Contact-lens maker Bausch & Lomb Inc., whose debt is rated B-plus by S&P, is asking investors for a $3.45 billion covenant-lite loan. The loan would pay for a $500 million acquisition and refinance existing debt that has higher rates and financial covenants. In return, investors would get a slightly higher interest rate than for a standard loan.

A Bausch & Lomb spokesman said the refinancing will "provide us with financial flexibility."

Discounter 99 Cents Only Stores and toy retailer Toys "R" Us Inc., both junk-rated, also recently obtained covenant-lite loans.

One loan that investors say likely wouldn't have been possible just a few months ago: Hotelier Sam Nazarian is borrowing $300 million to finance the reconstruction of the Sahara casino hotel in Las Vegas he initially planned in 2007. While this loan does include covenants, the project is seen as risky because it will compete against larger casino firms in a weak market.

The activity is reminiscent of a spurt seen in early 2010 and early 2011, when signs of economic recovery enticed investors back to riskier assets. Both times, the enthusiasm was snuffed out by troubles in the global economy. A similar pattern could follow this year, some investors say.

For now, it makes sense that lending is becoming easier, given the improving economy, said Mario Giannini, chief executive officer of Hamilton Lane Advisors LLC, a private-equity investor. But covenant-lite loans are "worrisome because they marked the top of the last cycle," he said.

Forty-four per cent of loan deals in April have been covenant-lite, according to Thomson Reuters. That percentage is growing, said Leland Hart, a portfolio manager at BlackRock Inc., BLK -0.48% which has been buying some of these loans.

He and other investors said these deals are safer that those a few years ago, partly because companies are borrowing less money. And borrowers are healthier, he said.
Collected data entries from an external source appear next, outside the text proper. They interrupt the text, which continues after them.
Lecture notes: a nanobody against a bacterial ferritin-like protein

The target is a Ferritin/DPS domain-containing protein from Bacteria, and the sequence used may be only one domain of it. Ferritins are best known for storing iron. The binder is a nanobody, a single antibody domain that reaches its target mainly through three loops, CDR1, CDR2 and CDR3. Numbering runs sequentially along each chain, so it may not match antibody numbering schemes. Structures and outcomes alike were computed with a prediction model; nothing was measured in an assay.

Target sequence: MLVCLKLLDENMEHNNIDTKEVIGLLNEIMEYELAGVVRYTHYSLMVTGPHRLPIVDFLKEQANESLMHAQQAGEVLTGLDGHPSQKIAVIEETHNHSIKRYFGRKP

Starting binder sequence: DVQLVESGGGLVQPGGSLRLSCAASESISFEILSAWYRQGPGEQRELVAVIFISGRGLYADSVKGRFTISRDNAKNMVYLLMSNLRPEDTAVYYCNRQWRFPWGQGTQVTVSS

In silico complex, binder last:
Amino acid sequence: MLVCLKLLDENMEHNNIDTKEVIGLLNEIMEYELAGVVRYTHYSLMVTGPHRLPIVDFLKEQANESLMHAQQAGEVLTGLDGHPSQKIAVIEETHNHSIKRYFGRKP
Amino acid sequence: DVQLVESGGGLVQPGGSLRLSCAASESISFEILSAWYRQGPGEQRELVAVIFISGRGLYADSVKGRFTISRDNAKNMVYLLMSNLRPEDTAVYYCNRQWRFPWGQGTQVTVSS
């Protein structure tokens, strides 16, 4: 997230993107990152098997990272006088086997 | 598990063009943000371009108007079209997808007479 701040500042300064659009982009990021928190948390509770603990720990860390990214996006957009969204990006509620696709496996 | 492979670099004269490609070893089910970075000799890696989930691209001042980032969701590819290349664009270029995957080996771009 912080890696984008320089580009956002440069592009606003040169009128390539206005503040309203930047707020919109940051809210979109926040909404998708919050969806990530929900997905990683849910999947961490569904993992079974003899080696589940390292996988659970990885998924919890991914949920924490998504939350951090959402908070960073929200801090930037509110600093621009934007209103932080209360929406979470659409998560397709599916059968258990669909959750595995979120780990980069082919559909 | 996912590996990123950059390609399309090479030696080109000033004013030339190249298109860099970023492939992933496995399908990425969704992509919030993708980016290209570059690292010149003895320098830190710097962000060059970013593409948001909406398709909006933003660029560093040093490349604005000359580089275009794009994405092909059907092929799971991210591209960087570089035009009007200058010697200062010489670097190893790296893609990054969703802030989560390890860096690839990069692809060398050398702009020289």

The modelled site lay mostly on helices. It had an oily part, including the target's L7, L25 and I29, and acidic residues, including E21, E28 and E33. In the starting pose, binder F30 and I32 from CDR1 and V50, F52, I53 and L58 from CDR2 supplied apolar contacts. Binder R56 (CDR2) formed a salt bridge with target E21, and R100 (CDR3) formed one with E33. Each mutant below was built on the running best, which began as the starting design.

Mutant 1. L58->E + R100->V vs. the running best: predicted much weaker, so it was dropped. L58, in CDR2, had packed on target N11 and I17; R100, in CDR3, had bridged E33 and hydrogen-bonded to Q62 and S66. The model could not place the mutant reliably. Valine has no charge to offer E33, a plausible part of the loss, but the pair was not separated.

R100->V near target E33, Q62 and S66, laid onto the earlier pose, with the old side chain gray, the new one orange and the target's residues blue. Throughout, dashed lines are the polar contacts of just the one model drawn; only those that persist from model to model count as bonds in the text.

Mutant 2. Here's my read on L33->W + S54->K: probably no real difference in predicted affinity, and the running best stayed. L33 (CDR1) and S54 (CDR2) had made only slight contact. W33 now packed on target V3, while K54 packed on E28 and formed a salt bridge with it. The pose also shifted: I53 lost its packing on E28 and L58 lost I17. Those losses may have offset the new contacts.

"Covenant-lite today is a reward for being a good corporate citizen," Mr. Hart said.

He added that investors snubbed some proposed deals that "pushed the envelope."

Riskier corporations and leveraged-buyout firms are also taking advantage of frothy debt markets to raise cash for stock dividends and buybacks. Companies borrowed $18 billion to pay dividends or repurchase stock in the first quarter, compared with $3 billion in the entire second half of 2011, according to S&P. Floating debt to pay dividends can benefit shareholders, but it adds debt, increasing lender risks. One example: Harbor Freight Tools, a tool retailer, is raising $1.4 billion to pay for a $600 million dividend. The loan is covenant-lite and rated single-B, on the lower end of the junk-credit spectrum.
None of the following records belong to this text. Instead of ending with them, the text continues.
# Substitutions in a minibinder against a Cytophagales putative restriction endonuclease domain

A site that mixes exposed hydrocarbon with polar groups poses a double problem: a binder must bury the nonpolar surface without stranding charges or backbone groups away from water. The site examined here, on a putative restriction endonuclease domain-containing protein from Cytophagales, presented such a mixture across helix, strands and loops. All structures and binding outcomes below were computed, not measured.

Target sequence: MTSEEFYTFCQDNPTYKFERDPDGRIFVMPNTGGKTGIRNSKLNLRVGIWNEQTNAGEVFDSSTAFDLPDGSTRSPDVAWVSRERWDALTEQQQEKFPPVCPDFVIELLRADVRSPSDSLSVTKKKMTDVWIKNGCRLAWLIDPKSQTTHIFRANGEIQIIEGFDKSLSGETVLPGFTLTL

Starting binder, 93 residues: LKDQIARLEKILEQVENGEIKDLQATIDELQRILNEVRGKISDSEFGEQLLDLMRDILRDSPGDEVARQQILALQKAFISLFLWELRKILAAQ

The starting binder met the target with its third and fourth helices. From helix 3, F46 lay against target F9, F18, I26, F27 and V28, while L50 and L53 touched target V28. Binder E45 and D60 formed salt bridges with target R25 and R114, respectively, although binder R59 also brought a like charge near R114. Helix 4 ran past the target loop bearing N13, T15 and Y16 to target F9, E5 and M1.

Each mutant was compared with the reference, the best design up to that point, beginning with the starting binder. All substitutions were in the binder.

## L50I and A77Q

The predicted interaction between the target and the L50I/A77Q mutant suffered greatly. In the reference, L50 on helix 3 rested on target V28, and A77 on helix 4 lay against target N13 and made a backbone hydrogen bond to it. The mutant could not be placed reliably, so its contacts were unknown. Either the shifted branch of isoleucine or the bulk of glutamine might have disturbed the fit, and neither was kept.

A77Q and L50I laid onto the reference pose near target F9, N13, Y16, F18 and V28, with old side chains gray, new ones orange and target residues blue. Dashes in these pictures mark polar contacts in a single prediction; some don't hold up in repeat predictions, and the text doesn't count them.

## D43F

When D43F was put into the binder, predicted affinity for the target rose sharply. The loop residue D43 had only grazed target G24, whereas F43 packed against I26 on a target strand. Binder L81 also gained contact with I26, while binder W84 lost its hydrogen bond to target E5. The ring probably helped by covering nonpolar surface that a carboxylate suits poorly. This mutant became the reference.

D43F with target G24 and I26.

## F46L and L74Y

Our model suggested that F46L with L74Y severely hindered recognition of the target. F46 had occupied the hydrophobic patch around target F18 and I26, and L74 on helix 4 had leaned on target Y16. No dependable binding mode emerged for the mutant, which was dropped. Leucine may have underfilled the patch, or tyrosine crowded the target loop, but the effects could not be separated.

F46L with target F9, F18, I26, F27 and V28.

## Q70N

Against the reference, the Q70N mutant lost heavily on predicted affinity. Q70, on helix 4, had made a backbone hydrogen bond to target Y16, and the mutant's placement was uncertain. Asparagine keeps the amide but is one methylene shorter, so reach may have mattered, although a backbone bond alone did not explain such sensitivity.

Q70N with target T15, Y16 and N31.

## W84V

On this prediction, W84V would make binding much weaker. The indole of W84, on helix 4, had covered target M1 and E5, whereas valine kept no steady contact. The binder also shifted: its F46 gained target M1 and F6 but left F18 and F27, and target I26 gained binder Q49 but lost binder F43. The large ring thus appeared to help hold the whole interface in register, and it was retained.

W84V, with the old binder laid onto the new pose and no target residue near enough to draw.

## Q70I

Meanwhile, more bankers are promising "staple financing," or money to help a buyer bid for companies. Mr. Marks said he is also starting to see more "drive-by deals," or quick financing provided by investors who haven't had much of a chance to do due diligence.

"We are willing to sign deals," said David Miller, head of global leveraged finance at Credit Suisse Group CS -2.16% AG. "I've seen no slowdown in banks' desire to underwrite deals at acceptable terms."
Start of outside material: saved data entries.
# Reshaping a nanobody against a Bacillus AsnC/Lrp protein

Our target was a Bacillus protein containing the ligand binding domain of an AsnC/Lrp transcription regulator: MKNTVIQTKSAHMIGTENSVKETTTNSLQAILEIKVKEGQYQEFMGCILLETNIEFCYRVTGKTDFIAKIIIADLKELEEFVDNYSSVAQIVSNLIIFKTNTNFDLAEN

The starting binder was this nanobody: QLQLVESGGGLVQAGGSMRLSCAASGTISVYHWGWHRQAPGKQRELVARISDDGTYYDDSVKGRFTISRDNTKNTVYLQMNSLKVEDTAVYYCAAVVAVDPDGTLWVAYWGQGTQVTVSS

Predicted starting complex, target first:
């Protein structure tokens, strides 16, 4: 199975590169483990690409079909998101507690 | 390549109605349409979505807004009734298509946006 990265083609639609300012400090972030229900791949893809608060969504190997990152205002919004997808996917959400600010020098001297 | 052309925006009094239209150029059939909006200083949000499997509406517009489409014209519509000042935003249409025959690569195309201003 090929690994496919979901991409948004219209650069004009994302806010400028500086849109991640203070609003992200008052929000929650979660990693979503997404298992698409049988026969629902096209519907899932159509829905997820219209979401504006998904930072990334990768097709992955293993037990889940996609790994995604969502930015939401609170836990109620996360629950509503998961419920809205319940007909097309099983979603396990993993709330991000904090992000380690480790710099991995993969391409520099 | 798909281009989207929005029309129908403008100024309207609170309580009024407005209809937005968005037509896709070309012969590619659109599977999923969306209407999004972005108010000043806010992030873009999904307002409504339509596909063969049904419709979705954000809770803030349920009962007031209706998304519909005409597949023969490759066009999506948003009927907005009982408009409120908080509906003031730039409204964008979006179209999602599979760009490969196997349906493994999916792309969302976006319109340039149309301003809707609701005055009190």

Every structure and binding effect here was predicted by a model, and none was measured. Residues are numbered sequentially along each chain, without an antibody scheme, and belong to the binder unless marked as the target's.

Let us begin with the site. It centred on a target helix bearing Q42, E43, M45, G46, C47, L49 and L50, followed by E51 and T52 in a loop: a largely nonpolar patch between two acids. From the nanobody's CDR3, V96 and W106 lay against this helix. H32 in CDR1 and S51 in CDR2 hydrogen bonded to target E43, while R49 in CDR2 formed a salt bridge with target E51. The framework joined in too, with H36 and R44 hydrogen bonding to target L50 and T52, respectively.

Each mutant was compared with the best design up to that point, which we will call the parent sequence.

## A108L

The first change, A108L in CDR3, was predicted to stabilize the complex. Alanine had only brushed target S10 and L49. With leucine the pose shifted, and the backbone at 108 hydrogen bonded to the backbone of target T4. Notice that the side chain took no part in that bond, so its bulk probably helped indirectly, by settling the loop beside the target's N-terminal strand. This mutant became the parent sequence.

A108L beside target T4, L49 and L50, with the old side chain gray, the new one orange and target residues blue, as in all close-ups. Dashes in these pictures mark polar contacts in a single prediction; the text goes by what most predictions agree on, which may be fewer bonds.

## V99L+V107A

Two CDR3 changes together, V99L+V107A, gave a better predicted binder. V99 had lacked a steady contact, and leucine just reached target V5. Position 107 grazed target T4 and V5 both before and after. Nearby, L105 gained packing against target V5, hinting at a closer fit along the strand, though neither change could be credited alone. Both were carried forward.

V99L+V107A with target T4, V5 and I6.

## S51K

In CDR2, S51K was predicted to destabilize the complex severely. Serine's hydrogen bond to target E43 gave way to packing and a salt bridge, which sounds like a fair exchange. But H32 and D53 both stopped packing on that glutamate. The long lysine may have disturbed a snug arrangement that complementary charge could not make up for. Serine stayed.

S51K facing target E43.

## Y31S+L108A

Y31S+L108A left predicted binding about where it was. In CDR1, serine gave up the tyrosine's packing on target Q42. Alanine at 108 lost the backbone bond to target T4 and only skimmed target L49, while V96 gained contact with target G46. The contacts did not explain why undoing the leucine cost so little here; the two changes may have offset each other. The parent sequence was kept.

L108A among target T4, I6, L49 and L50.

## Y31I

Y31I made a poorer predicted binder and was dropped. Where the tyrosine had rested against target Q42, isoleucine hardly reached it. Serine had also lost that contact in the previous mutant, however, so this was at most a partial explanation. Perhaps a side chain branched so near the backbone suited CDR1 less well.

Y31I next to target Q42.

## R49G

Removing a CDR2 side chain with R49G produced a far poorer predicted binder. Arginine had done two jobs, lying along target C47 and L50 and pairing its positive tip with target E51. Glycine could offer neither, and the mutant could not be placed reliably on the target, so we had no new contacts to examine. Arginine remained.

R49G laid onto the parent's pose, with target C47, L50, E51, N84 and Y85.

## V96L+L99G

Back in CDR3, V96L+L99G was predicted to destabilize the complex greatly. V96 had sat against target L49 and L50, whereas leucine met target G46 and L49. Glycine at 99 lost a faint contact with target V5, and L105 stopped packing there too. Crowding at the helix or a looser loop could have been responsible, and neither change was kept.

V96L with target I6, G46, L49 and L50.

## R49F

Buyout firms and others making acquisitions said terms are getting better. But the pace of leveraged buyouts has actually declined amid this easy money, as bidders drive prices higher.

"I'm sorry to say, the loan environment is robust, there's a lot of credit available," Tony James, president of Blackstone Group, said last week on a conference call. "That means [private-equity buyers] have to pay more" for buyouts.